The show is designed to enlighten viewers through laughter and a head-on attack of uncomfortable subject matter. This is certainly not a show for children or those who easily take offense to discussions of sexuality. The titles of the different acts prove the show's controversial nature, and range from the seemingly innocent "The Wear and Say List," "My Short Skirt," and "Happy Fact," to the suspicious, like "Hair," "Because He Liked To Look At It," and "The Flood," to the outright

unapologetic and blunt "The Little Coochie Snorcher That Could," "Reclaiming Cunt," and "The Woman Who Loved To Make Vaginas Happy." Sometimes scandalous, the monologues are spoken so frankly and powerfully, that even the most outrageous comments gave the audience pause and reason to reexamine their usual ways of thinking about the presented topics.

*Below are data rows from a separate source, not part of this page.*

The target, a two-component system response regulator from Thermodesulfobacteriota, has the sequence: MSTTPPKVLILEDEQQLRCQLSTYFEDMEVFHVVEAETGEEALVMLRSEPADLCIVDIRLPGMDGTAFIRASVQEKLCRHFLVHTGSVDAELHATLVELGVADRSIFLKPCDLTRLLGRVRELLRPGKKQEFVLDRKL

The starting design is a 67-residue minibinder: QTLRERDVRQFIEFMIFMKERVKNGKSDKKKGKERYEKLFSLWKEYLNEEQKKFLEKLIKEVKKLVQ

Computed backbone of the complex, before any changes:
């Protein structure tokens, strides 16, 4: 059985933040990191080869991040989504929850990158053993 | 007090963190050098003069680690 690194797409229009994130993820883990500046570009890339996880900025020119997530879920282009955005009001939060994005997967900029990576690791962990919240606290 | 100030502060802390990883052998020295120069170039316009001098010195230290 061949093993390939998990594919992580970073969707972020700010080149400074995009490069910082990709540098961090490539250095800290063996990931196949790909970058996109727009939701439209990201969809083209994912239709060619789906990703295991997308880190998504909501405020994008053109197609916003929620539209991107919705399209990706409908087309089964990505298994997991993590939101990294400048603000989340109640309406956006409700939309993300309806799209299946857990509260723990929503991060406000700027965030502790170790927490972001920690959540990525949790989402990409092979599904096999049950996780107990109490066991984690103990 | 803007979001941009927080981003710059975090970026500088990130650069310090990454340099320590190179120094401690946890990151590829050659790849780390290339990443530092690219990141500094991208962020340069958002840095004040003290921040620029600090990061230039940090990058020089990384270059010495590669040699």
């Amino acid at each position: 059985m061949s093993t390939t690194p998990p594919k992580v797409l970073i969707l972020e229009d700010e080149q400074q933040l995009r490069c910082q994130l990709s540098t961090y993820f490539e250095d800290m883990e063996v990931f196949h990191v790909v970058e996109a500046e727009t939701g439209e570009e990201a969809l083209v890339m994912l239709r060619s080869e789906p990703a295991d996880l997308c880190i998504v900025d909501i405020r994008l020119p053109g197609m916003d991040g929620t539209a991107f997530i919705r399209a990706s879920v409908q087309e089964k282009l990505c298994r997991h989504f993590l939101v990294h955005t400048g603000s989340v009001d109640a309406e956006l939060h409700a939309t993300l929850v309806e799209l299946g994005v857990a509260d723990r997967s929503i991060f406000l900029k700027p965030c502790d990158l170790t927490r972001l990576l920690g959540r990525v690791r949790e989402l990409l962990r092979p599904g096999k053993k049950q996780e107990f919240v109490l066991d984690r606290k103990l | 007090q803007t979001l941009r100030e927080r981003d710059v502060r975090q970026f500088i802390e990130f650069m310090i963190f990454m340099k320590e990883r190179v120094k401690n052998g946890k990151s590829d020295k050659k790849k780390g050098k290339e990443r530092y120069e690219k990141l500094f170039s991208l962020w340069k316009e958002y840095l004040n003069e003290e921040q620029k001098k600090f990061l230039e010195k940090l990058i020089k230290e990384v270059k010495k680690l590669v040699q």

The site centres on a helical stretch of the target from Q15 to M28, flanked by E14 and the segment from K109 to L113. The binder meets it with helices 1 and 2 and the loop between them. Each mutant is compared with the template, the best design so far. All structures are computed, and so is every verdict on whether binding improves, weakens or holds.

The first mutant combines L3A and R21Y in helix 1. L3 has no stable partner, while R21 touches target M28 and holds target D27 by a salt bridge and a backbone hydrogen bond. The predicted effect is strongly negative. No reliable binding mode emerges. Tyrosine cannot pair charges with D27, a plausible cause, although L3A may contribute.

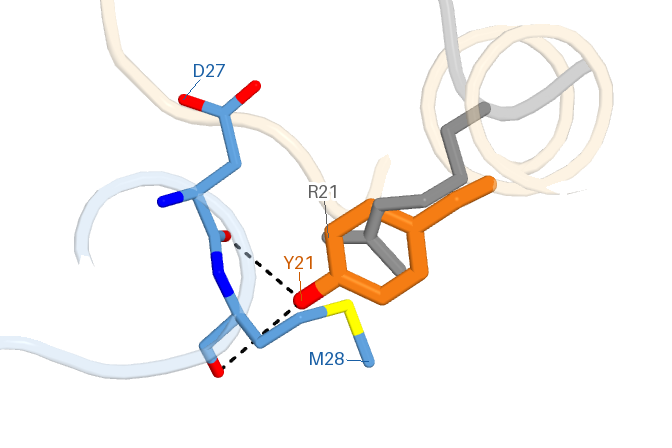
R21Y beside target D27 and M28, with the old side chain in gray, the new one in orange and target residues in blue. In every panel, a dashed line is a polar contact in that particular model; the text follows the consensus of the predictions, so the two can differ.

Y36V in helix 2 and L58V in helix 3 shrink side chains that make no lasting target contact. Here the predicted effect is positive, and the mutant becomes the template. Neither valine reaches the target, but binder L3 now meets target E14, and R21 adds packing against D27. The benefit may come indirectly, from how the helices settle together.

At the beginning and end of the show, collective shouts of "Vagina!" could be heard from the backstage area, a sort of mantra which held the show together, reminding everyone what they were there to hear. The introduction, "Cave of Wonders," was crafted to explain exactly how the Vagina Monologues got started. "We were worried about vaginas" the cast declared, as sophomores Ashley Saltzman and Kathryn

Starczewski explained how the monologues were crafted from hundreds of thousands of interviews with women about sex and personal experiences.

The cast got together throughout the show to be the voices of hundreds of women, explaining experiences with first periods in "I Was 12. My Mother

Slapped Me," or declaring what their vaginas would wear or say in the aptly named "The Wear & Say List." Some Monologues were short, like "Not So Happy Fact," which discusses genital mutilation of women

in 128 different countries. Others lasted for several minutes, like "My angry Vagina," where freshman Ronnia Girgis ranted about how her vagina needs to be pampered, not abused by her gynecologist's "mean cold duck lips!"

The show, because of its nature, was quite one-sided. "Because He Liked To Look At It," was the only skit that portrays men in a truly positive light, since it described an "ordinary" man named "Bob" who made his girlfriend appreciate her own vagina. Otherwise,

men are not friendly in the show, often portrayed as cheating husbands, abusers and the like. However, "Because He Liked To Look At It," showed that the show did not consider men "the enemy." In fact, in a lot of the skits the woman herself is the cause of her self-doubt or unhappiness.

Though a few times in the show the phrase "though this is politically incorrect," was thrown about, it seems that the whole show was about being brutally honest, and therefore anything to the contrary would shatter the whole thing. This is probably why the show is so attractive to so many

people - truth to this degree can breed self-honesty, laughter and new realizations.